The S4 Zoom uses 1/2.33-inch 16 MP BSI-CMOS sensor and has both auto and manual camera control, and takes video in 1080p 30 fps (full HD) or 720p at smoother 60 fps. The device can be categorized as a low/mid-end point-and-shoot camera.

In one of the Scene modes, the user can set the exposure time, the ISO light sensitivity (up to ISO 3200), the aperture and the white balance manually, which the main Galaxy S4 variant lacks.

It can record slow motion videos at 768×512 pixels at 120 frames per second, compared to 800×450 on the main Galaxy S4 and 720×480 on the Galaxy Note 2 at that frame rate.
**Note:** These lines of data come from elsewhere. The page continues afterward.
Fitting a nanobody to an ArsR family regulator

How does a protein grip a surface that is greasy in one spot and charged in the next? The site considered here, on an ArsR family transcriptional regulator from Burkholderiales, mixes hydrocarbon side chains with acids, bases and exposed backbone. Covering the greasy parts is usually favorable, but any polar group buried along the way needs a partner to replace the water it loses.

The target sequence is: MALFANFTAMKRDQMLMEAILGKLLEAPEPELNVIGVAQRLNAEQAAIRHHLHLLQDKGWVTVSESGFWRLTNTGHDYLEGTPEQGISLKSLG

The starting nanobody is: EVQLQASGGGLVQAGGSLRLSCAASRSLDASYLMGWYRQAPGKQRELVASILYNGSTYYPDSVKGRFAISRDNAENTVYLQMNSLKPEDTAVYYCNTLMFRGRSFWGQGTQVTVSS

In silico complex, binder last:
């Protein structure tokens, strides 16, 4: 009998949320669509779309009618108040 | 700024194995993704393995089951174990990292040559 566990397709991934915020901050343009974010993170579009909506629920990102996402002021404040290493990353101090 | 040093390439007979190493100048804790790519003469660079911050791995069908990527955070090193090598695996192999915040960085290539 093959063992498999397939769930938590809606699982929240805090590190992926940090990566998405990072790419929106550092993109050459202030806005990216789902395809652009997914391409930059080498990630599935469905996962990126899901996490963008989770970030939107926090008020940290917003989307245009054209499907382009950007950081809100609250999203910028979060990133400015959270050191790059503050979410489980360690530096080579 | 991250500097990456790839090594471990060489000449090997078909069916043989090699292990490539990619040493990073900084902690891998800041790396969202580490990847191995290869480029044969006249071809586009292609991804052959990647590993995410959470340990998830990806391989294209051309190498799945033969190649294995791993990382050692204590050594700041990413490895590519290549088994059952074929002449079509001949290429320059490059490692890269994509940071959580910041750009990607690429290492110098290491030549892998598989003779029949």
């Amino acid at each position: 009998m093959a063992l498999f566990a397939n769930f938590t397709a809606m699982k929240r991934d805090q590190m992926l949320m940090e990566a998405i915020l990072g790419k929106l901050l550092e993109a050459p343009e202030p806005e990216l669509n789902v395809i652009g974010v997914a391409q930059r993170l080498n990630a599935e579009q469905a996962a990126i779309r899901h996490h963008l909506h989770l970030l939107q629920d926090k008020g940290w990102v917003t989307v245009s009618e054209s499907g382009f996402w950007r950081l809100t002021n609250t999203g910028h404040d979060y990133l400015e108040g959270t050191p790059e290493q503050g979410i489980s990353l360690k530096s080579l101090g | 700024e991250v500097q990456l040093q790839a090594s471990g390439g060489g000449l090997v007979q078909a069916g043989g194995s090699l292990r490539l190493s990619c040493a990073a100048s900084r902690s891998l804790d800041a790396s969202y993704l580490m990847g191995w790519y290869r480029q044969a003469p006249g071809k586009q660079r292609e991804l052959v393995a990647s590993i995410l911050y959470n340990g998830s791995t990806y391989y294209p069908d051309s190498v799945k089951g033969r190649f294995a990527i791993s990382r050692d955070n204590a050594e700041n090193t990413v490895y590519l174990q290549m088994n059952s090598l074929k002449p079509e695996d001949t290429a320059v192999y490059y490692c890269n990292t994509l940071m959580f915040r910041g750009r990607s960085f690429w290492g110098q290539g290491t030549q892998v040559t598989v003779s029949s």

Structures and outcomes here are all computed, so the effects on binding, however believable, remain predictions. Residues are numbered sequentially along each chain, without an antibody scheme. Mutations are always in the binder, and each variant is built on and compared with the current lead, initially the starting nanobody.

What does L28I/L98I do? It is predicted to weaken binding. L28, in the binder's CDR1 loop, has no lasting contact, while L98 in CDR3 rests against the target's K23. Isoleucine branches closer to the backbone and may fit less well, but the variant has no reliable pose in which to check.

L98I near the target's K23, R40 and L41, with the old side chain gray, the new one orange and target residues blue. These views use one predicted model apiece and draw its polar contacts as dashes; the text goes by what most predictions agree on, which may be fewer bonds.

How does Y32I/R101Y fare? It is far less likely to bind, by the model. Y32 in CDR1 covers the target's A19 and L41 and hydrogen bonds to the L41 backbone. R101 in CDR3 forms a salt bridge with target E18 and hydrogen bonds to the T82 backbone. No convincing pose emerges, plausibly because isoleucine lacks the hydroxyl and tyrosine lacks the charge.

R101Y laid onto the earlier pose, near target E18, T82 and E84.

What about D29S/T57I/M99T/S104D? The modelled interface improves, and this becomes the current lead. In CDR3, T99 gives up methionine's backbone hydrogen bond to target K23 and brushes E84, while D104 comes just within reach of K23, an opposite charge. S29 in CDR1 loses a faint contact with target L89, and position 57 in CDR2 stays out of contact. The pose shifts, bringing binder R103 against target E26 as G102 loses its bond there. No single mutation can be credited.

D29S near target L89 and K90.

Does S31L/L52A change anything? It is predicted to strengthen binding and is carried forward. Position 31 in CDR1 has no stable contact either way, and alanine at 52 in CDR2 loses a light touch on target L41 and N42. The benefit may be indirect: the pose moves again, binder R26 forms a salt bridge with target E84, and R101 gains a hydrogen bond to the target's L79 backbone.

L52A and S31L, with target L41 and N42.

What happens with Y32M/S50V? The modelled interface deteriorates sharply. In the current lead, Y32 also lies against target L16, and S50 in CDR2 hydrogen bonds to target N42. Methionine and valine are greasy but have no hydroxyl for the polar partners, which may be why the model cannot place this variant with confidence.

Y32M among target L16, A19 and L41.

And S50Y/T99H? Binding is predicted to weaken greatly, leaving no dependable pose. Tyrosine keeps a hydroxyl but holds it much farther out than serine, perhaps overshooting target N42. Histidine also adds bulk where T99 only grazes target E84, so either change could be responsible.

Slow motion video is recorded without audio track. One can also use the optical zoom while recording. While recording video, at any available resolution and frame rate, the optical zoom can optionally be slowed down, to avoid recording the sound of the Zoom Lens Engine. This also applies to the succeeding Galaxy K Zoom.

While recording video, one can also take still images with around 3.2 megapixels, but only up to 6 pictures during the whole recording, no matter the length or the size of the video, even if this video is paused. Samsung has not given a reason for this limit.

The S4 Zoom has a rotary knob ring around the zoom lens that can be used for optical zooming and to launch the camera from a dedicated mode selector. The rotary ring knob can mount some compatible ring lights for macro photography.
==Screen==
The screen has the same specifications as the S4 Mini, with a qHD (not to be confused with QHD) Display with 960×540 Pixels and a pixel Density of 256 ppi.
It uses Super-AMOLED-Technology, like most of Samsung's mid-range or flagship smartphones. It is protected with Gorilla Glass 3, unlike the Gorilla Glass 2 used on the Galaxy S3, Galaxy Note 2 and Galaxy S4 Active. The Galaxy S4 (main model) has Gorilla Glass 3 as well.